I have baby guilt. This job plus the other freelancing means I have less baby time. I think I am actually really bad at scheduling and time management, that’s part of it. All I want to do is read him books and talk to him and sing and recite nursery rhymes and take him for walks when it’s not too nasty out and cuddle on him all the time. And I can’t. I find myself hoping he’ll nap or putting hm in his swing to keep him busy and then I feel just terrible, that I am neglecting himand he’ll be developmentally delayed and also resent me when he is older. Well, he probably will resent me when he is older anyway.

I have dog guilt. My poor puppy used to get two hours a day at the dog park; now she doesn’t even get a walk unless we’re at my parents’, usually. It’s so time-consuming to wrap up the baby AND me AND get the dog together and get out the door and be gone long enough to make it worthwhile and then get home and unwrap baby and myself … I am actually taking her to doggie day care about once a week now to assuage the guilt a little. My sister once gave me this piece of advice that I have truly taken to heart: Throw money at it. It’s hard [you know, the whole Jew thing and all], but hell, that’s what it’ sther efor, to make life better, easier. What else am I going to do with it? Make pillows? Oh well I guess I could be starting a college fund … and there’s that baby guilt again.

I have self guilt too.
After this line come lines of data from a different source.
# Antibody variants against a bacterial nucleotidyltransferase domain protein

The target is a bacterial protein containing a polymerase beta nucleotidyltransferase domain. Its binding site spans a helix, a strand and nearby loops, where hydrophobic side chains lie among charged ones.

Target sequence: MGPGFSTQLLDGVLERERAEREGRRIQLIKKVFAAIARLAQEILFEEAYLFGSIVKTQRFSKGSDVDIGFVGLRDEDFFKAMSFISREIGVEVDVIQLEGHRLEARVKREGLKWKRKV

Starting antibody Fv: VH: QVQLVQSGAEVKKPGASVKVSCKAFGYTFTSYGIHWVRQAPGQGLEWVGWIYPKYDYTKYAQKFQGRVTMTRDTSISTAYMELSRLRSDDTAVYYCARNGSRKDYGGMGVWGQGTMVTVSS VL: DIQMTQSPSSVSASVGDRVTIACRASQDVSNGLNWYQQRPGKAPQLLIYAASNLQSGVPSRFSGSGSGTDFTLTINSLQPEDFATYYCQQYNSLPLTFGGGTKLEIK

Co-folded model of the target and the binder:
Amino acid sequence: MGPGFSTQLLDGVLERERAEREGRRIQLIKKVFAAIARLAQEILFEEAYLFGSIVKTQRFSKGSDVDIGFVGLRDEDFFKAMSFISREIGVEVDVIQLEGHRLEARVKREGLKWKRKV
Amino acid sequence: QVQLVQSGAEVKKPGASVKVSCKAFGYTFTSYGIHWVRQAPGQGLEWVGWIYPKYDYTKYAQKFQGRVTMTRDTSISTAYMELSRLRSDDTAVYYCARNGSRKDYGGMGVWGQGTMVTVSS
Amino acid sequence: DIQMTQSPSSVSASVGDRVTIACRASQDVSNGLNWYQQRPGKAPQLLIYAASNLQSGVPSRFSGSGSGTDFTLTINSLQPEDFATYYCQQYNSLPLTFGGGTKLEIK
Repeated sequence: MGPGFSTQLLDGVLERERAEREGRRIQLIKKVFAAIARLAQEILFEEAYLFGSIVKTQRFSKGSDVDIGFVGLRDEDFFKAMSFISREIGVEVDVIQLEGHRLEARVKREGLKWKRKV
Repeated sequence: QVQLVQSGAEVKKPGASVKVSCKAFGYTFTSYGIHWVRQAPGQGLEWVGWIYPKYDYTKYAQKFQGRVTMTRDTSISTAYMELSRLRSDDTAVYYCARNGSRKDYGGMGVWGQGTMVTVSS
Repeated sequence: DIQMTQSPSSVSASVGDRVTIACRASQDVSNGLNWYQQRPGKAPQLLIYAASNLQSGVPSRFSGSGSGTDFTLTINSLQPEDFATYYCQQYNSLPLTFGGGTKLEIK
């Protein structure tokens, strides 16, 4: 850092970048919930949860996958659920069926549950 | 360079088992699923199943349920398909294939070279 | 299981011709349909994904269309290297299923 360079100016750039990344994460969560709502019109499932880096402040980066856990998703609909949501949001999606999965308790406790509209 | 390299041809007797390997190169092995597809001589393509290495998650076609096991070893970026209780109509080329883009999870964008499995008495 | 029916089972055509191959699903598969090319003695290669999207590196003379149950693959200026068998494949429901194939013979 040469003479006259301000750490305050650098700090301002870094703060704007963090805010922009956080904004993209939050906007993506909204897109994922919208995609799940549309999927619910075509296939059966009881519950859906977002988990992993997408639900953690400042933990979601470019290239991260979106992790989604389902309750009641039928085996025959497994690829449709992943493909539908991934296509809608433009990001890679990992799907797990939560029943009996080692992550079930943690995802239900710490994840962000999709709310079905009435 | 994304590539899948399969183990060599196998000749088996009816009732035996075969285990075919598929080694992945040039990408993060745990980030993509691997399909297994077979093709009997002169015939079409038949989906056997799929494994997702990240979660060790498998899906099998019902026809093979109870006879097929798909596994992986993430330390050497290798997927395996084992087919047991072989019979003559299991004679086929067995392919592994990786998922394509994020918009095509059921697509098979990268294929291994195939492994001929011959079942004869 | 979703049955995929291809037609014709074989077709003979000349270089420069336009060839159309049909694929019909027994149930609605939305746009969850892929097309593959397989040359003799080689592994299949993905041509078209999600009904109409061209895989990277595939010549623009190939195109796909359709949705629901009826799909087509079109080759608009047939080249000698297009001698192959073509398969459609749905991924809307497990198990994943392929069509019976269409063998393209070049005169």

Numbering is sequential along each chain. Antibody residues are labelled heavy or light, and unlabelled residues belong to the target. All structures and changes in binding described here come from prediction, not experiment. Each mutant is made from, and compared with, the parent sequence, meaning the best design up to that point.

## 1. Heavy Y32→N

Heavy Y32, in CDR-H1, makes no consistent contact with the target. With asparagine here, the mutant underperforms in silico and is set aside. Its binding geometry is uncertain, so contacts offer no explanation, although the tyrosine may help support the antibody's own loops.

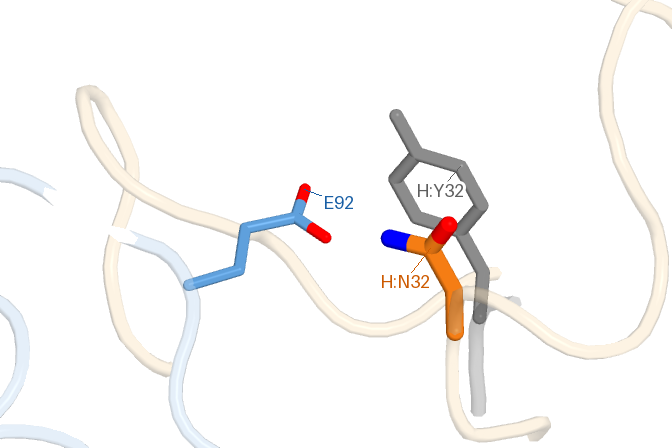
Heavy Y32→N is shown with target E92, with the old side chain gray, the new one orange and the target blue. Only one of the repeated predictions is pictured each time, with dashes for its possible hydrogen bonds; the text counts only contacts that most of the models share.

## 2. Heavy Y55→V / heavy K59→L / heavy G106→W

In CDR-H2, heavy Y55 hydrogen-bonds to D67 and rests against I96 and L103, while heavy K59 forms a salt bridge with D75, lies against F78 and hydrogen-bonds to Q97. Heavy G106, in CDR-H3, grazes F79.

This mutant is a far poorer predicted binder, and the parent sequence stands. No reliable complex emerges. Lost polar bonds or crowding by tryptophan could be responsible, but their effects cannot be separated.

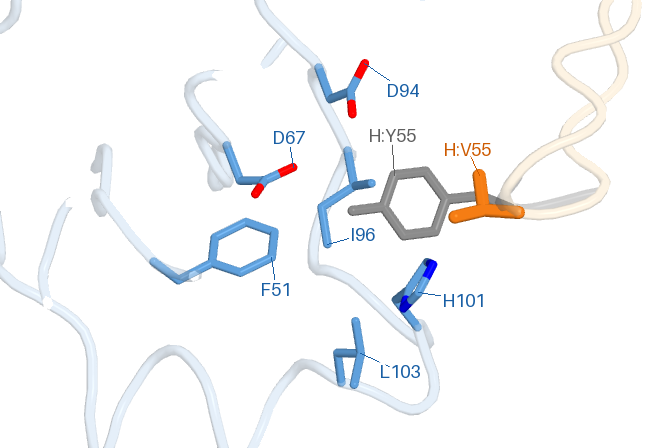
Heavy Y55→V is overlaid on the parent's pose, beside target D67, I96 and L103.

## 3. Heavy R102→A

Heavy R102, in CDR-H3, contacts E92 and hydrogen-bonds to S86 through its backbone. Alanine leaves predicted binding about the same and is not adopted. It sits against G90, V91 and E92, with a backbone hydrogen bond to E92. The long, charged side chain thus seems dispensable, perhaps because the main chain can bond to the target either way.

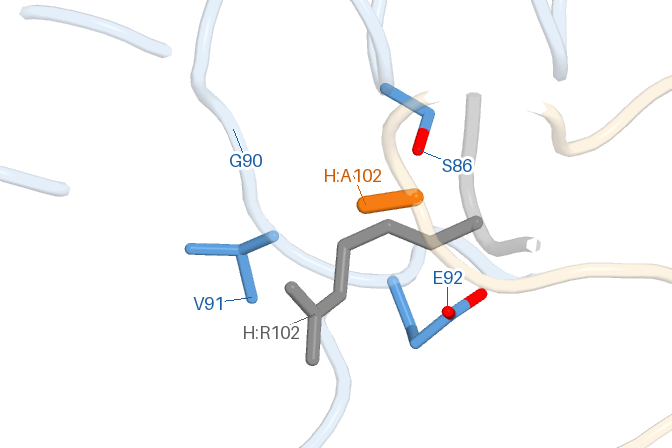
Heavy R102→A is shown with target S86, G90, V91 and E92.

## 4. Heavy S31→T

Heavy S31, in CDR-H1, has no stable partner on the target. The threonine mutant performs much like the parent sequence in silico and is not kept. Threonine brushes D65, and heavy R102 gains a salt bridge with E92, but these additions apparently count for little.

I stil haven’t gone over to check out the gym’s child care area, even though baby was eligible to go at six weeks and he’s almost eight weeks. And I’ve plateaued on my weight loss: 30 pounds in 6 weeks and that’s it. The last 10 aren’t going anywhere anytime soon, never mind the extra 10 [or 15] I would’ve liked to drop. And my hands are a mess and my hair needs cutting and coloring and none of my clothes fit and bitch and complain, bitch and complain. Sigh.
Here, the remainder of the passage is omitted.